Task to complete:
Start at the top of the records below and copy them exactly to the end.

━━ Information

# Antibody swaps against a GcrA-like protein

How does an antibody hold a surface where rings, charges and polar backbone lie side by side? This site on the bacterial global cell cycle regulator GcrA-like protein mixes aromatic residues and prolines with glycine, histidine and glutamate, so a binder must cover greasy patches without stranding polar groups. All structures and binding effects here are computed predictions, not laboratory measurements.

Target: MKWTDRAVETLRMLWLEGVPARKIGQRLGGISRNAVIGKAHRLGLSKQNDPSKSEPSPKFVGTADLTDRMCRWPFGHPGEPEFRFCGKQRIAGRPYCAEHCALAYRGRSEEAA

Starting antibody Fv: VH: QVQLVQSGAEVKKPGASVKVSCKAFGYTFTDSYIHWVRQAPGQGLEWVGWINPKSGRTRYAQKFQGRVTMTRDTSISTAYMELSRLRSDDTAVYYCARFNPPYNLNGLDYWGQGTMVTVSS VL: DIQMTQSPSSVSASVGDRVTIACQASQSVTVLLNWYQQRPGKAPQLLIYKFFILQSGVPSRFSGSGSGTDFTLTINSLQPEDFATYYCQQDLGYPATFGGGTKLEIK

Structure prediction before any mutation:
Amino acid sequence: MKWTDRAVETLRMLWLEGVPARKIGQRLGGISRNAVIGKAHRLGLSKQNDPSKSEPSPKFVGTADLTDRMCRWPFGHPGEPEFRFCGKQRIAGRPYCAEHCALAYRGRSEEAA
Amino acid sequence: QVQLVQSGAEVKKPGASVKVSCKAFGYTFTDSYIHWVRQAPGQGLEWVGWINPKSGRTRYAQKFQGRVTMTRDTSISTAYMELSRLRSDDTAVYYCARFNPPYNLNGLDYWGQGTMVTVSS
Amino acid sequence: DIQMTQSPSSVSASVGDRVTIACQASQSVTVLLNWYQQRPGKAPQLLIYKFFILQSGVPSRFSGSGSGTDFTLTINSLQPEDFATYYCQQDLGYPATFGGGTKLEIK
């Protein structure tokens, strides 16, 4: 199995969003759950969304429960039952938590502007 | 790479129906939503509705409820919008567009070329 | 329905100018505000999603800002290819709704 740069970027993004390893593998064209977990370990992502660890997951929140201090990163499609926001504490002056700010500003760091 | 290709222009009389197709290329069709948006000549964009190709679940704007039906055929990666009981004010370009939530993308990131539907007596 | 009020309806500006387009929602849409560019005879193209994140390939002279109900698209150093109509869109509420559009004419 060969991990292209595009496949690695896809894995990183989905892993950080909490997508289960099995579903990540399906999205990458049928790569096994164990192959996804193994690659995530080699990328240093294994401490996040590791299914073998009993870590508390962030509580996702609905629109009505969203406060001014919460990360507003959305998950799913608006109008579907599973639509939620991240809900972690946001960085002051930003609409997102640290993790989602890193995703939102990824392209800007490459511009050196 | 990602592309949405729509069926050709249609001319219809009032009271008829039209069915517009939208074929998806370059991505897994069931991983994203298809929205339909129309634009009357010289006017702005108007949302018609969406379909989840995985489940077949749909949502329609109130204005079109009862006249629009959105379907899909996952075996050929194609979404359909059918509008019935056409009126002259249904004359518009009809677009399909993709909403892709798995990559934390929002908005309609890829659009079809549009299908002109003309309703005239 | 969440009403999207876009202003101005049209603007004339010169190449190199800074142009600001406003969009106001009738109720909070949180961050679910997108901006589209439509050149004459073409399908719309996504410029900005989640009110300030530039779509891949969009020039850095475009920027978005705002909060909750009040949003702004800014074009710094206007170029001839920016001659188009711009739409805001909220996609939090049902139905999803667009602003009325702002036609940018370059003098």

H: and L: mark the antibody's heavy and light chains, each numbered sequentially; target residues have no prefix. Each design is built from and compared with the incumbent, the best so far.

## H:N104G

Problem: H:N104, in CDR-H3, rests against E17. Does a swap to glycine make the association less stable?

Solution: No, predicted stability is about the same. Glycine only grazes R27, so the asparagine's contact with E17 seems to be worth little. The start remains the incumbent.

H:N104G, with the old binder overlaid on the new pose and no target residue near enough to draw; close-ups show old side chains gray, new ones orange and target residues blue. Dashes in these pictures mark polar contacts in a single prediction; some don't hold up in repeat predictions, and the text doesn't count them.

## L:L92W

━━━━

Exercise response:
# Antibody swaps against a GcrA-like protein

How does an antibody hold a surface where rings, charges and polar backbone lie side by side? This site on the bacterial global cell cycle regulator GcrA-like protein mixes aromatic residues and prolines with glycine, histidine and glutamate, so a binder must cover greasy patches without stranding polar groups. All structures and binding effects here are computed predictions, not laboratory measurements.

Target: MKWTDRAVETLRMLWLEGVPARKIGQRLGGISRNAVIGKAHRLGLSKQNDPSKSEPSPKFVGTADLTDRMCRWPFGHPGEPEFRFCGKQRIAGRPYCAEHCALAYRGRSEEAA

Starting antibody Fv: VH: QVQLVQSGAEVKKPGASVKVSCKAFGYTFTDSYIHWVRQAPGQGLEWVGWINPKSGRTRYAQKFQGRVTMTRDTSISTAYMELSRLRSDDTAVYYCARFNPPYNLNGLDYWGQGTMVTVSS VL: DIQMTQSPSSVSASVGDRVTIACQASQSVTVLLNWYQQRPGKAPQLLIYKFFILQSGVPSRFSGSGSGTDFTLTINSLQPEDFATYYCQQDLGYPATFGGGTKLEIK

Structure prediction before any mutation:
Amino acid sequence: MKWTDRAVETLRMLWLEGVPARKIGQRLGGISRNAVIGKAHRLGLSKQNDPSKSEPSPKFVGTADLTDRMCRWPFGHPGEPEFRFCGKQRIAGRPYCAEHCALAYRGRSEEAA
Amino acid sequence: QVQLVQSGAEVKKPGASVKVSCKAFGYTFTDSYIHWVRQAPGQGLEWVGWINPKSGRTRYAQKFQGRVTMTRDTSISTAYMELSRLRSDDTAVYYCARFNPPYNLNGLDYWGQGTMVTVSS
Amino acid sequence: DIQMTQSPSSVSASVGDRVTIACQASQSVTVLLNWYQQRPGKAPQLLIYKFFILQSGVPSRFSGSGSGTDFTLTINSLQPEDFATYYCQQDLGYPATFGGGTKLEIK
């Protein structure tokens, strides 16, 4: 199995969003759950969304429960039952938590502007 | 790479129906939503509705409820919008567009070329 | 329905100018505000999603800002290819709704 740069970027993004390893593998064209977990370990992502660890997951929140201090990163499609926001504490002056700010500003760091 | 290709222009009389197709290329069709948006000549964009190709679940704007039906055929990666009981004010370009939530993308990131539907007596 | 009020309806500006387009929602849409560019005879193209994140390939002279109900698209150093109509869109509420559009004419 060969991990292209595009496949690695896809894995990183989905892993950080909490997508289960099995579903990540399906999205990458049928790569096994164990192959996804193994690659995530080699990328240093294994401490996040590791299914073998009993870590508390962030509580996702609905629109009505969203406060001014919460990360507003959305998950799913608006109008579907599973639509939620991240809900972690946001960085002051930003609409997102640290993790989602890193995703939102990824392209800007490459511009050196 | 990602592309949405729509069926050709249609001319219809009032009271008829039209069915517009939208074929998806370059991505897994069931991983994203298809929205339909129309634009009357010289006017702005108007949302018609969406379909989840995985489940077949749909949502329609109130204005079109009862006249629009959105379907899909996952075996050929194609979404359909059918509008019935056409009126002259249904004359518009009809677009399909993709909403892709798995990559934390929002908005309609890829659009079809549009299908002109003309309703005239 | 969440009403999207876009202003101005049209603007004339010169190449190199800074142009600001406003969009106001009738109720909070949180961050679910997108901006589209439509050149004459073409399908719309996504410029900005989640009110300030530039779509891949969009020039850095475009920027978005705002909060909750009040949003702004800014074009710094206007170029001839920016001659188009711009739409805001909220996609939090049902139905999803667009602003009325702002036609940018370059003098």

H: and L: mark the antibody's heavy and light chains, each numbered sequentially; target residues have no prefix. Each design is built from and compared with the incumbent, the best so far.

## H:N104G

Problem: H:N104, in CDR-H3, rests against E17. Does a swap to glycine make the association less stable?

Solution: No, predicted stability is about the same. Glycine only grazes R27, so the asparagine's contact with E17 seems to be worth little. The start remains the incumbent.

H:N104G, with the old binder overlaid on the new pose and no target residue near enough to draw; close-ups show old side chains gray, new ones orange and target residues blue. Dashes in these pictures mark polar contacts in a single prediction; some don't hold up in repeat predictions, and the text doesn't count them.

## L:L92W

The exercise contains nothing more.